Nuevo León has not always had a democratically elected governor; see Governors of Nuevo León.

==Legislative power==

Parties represented in the LXXI Legislature
| Party | Directly elected | Plurinominal | Total |
| PRI | . | . | 15 |
| PAN | . | . | 22 |
| PT | 0 | 2 | 2 |
| PANAL | 0 | 2 | 2 |
| PRD | 0 | 1 | 1 |
| Total | 26 | 16 | 42 |

Legislative power rests in a unicameral legislature composed of 42 deputies, also elected via secret ballot by the citizenry, 26 of whom are directly elected and 16 chosen according to a plurinominal system involving proportional representation. As of 2006 the LXXI Legislature of Nuevo León consists of 15 PRI deputies, 22 PAN deputies, 2 from PT, 2 from PANAL and 1 from PRD. To become a deputy, one must be a Mexican citizen by birth, at least 21 years old with at least 5 years residency in Nuevo León.

==Judicial power==

Judicial power is invested in the Superior Court of Justice of Nuevo León, along with 7 ministers elected to a Consejo de la Judicatura for a term of 10 years, with the possibility of succeeding themselves once. These are elected by the state congress from a list presented by the governor. The Tribunal and the Council supervise 12 judicial districts. Membership of the Tribunal is limited to Mexican citizens by birth, at least 35 years old, with at least ten years practicing law with the title of Licenciado en Derecho, and at least 5 years residency in Nuevo León.
The Presiding Minister Gustavo Adolfo Guerrero Gutiérrez was elected on August 1, 2007.

==Political parties==
In accord with article 40 of the State Electoral Law, official recognition of a political party is determined by the State Electoral Commission only after verifying that the party has received 1.5% or more of the votes in a local election. As of 2004, the recognized parties are PRI, PAN, PRD, PVEM, PT and CD.

==Municipalities==

Nuevo León consists of 51 autonomous municipalities, each headed by a mayor (presidente municipal / alcalde) with a 3-year term; mayors can serve no more than two consecutive terms. Mayors must be Mexican citizens by birth, at least 21 years old with at least one-year residency in the municipality.

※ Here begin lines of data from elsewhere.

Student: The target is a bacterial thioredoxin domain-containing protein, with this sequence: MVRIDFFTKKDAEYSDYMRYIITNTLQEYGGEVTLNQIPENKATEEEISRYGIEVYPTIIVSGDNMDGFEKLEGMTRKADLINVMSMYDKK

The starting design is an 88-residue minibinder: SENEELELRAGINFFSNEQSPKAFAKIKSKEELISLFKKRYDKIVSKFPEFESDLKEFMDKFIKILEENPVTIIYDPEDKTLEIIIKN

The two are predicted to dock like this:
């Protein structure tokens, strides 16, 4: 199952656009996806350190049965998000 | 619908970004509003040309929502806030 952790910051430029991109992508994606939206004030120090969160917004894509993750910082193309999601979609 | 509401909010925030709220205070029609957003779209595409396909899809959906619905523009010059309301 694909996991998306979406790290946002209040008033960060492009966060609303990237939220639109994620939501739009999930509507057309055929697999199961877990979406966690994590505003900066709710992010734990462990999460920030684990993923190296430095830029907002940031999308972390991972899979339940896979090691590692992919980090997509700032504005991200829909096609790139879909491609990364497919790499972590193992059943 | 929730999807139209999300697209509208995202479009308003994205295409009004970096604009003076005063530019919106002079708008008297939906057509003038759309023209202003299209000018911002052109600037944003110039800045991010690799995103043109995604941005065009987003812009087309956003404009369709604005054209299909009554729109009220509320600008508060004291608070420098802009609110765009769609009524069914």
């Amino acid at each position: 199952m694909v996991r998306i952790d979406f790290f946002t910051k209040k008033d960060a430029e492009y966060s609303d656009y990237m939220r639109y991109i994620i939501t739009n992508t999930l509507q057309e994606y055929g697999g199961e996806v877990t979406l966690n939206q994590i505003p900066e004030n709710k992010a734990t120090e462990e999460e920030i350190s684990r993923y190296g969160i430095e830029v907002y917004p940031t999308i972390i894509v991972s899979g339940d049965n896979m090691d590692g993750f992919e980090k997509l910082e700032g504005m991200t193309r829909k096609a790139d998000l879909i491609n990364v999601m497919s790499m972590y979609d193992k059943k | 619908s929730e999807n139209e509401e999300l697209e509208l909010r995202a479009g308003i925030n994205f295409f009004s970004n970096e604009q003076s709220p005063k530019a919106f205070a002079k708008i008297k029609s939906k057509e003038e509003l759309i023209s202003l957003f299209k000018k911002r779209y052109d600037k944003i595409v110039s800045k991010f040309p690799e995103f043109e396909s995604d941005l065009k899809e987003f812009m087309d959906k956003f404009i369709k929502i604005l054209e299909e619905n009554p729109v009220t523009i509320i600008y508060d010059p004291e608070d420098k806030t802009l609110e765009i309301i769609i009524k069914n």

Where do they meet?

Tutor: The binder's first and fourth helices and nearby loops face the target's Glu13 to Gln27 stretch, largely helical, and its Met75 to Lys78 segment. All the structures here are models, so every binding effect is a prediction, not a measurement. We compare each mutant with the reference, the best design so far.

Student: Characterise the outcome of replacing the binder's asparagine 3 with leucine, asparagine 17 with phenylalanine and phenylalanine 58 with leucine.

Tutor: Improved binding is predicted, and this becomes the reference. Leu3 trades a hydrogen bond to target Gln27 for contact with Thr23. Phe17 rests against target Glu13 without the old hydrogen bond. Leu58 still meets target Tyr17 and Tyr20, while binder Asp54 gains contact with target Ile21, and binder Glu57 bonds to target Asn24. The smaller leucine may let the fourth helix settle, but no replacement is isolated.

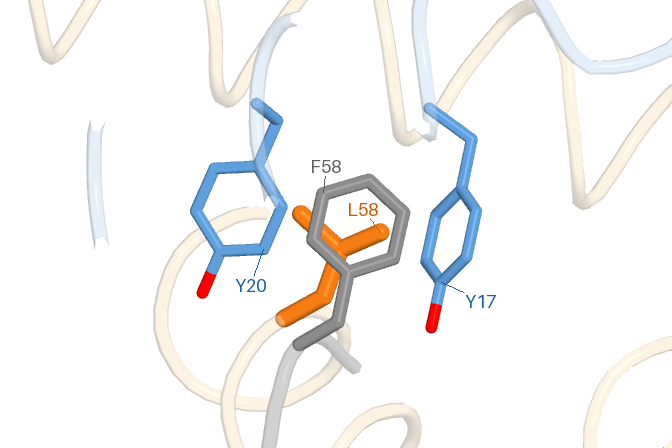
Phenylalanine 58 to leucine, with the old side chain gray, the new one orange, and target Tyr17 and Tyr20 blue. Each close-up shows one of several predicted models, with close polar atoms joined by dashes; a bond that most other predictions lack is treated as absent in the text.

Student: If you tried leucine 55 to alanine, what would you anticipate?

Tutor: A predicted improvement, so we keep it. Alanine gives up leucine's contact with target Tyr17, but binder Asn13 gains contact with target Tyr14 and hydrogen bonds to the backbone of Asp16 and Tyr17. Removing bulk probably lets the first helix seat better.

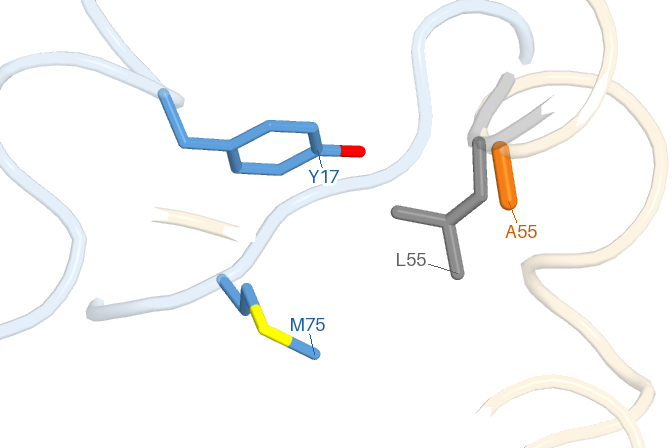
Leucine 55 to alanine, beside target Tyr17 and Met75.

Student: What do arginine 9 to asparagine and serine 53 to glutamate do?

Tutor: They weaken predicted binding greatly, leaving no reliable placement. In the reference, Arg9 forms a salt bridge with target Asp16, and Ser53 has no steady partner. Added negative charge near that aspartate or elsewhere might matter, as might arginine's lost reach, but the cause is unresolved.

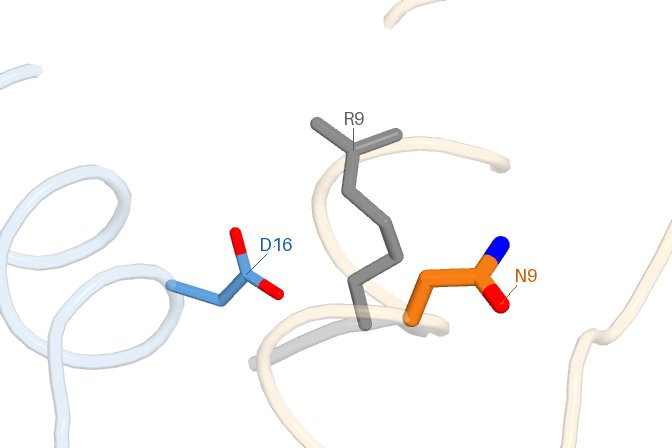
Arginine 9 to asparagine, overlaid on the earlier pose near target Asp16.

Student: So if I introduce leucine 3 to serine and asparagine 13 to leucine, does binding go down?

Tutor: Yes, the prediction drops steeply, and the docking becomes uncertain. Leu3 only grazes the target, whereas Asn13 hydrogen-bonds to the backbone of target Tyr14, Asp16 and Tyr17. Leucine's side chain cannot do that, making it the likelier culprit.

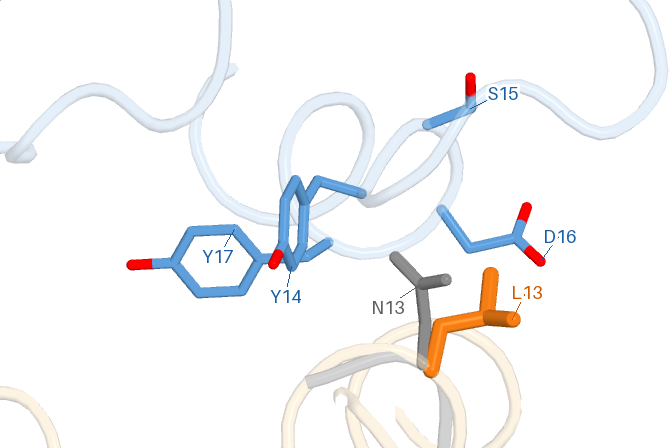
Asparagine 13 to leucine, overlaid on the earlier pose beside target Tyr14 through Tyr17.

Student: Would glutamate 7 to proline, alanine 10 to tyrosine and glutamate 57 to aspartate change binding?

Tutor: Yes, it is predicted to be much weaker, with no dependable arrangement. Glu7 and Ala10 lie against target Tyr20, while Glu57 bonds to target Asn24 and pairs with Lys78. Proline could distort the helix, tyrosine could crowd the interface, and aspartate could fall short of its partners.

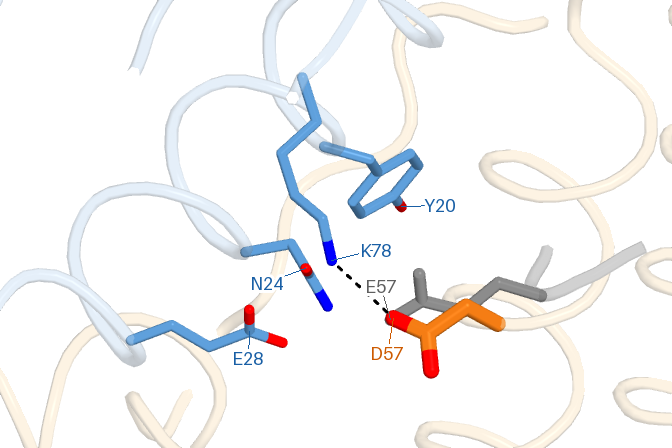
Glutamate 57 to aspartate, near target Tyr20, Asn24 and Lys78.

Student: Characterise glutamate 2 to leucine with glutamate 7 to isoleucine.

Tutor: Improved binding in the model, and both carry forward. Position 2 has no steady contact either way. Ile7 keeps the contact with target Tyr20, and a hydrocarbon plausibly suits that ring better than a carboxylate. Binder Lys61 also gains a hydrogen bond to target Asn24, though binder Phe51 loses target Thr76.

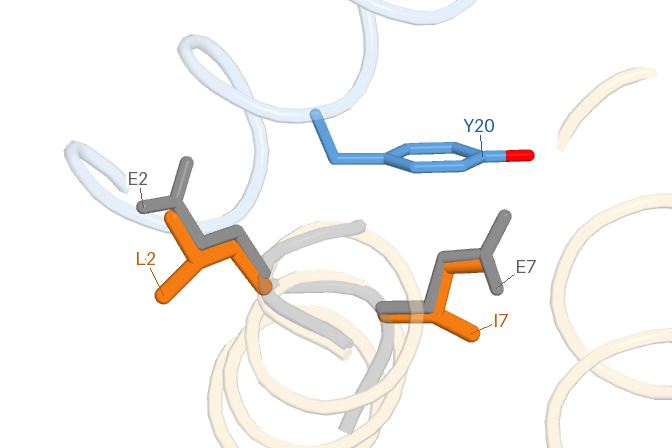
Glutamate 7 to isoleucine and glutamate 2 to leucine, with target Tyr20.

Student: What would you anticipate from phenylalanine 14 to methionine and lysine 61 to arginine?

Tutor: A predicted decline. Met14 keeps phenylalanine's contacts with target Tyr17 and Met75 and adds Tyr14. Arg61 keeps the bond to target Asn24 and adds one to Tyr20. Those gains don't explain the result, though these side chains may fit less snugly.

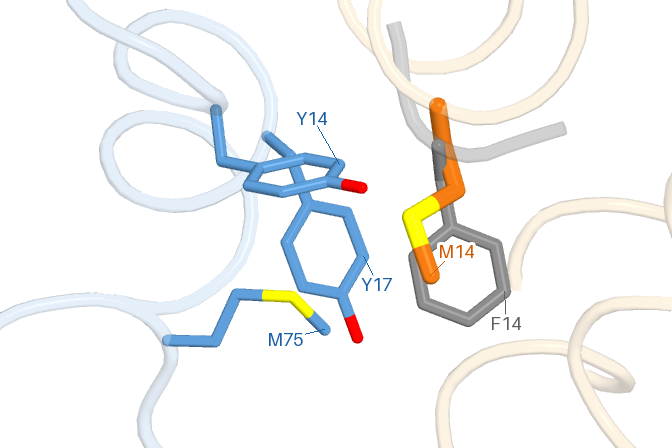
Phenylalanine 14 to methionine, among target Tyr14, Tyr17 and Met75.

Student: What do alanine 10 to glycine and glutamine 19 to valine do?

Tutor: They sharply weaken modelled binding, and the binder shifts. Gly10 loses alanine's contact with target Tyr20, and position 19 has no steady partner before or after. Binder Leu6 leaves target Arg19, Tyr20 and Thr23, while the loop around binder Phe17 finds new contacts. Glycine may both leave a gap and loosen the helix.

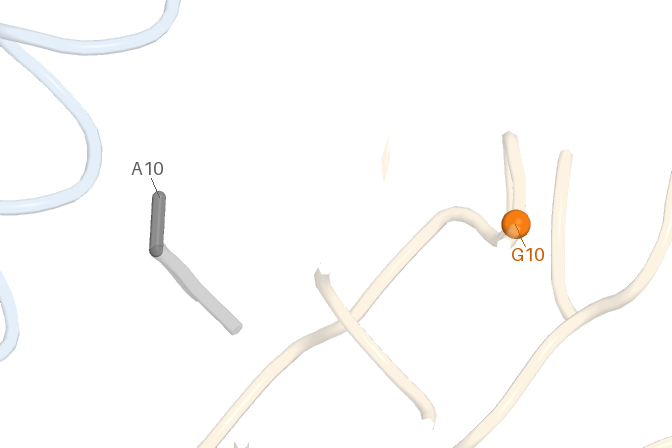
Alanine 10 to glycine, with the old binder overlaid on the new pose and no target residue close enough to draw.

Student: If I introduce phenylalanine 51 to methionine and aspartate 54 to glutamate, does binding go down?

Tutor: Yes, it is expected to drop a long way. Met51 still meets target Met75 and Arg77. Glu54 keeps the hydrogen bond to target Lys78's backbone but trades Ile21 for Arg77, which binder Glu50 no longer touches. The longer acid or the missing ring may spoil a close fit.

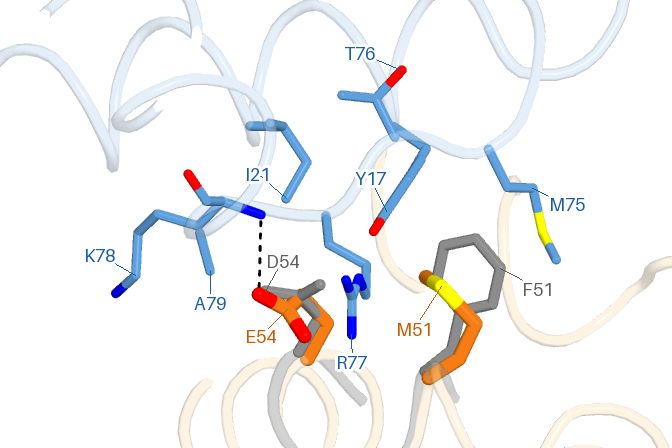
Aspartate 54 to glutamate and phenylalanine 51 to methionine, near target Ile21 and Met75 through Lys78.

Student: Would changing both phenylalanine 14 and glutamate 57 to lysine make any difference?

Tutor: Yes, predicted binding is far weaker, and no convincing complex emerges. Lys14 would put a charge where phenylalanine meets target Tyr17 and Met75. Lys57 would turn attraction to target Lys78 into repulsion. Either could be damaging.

As of 2004, the municipalities are:
- Abasolo
- Agualeguas
- Los Aldamas
- Allende
- Anáhuac
- Apodaca
- Aramberri
- Bustamante
- Cadereyta Jiménez
- El Carmen
- Cerralvo
- China
- Ciénega de Flores
- Doctor Arroyo
- Doctor Coss
- Doctor González
- Escobedo
- Galeana
- García
- General Bravo
- General Terán
- General Treviño
- Guadalupe
- Los Herreras
- Hidalgo
- Higueras
- Hualahuises
- Iturbide
- Juárez
- Lampazos de Naranjo
- Linares
- Marín
- Melchor Ocampo
- Mier y Noriega
- Mina
- Montemorelos
- Monterrey (capital)
- Parás
- Pesquería
- Los Ramones
- Rayones
- Sabinas Hidalgo
- Salinas Victoria
- San Nicolás de los Garza
- San Pedro Garza García
- Santa Catarina
- Santiago
- Vallecillo
- Villaldama
- Zaragoza
- General Zuazua.

==Citizenship==

According to the state constitution, a Nuevoleonese citizen is a person who was either born in Nuevo León or a Mexican citizen who has maintained residency in the state for more than two years and has not indicated to the municipal authorities a desire to preserve his/her previous citizenship. Citizenship can be lost or suspended, among other reasons, for being or becoming a Mexican army officer in charge of federal troops entering or stationed inside the state borders or for committing certain crimes. Noble titles are not recognized and individual rights and freedoms are protected by the Title I of the state constitution.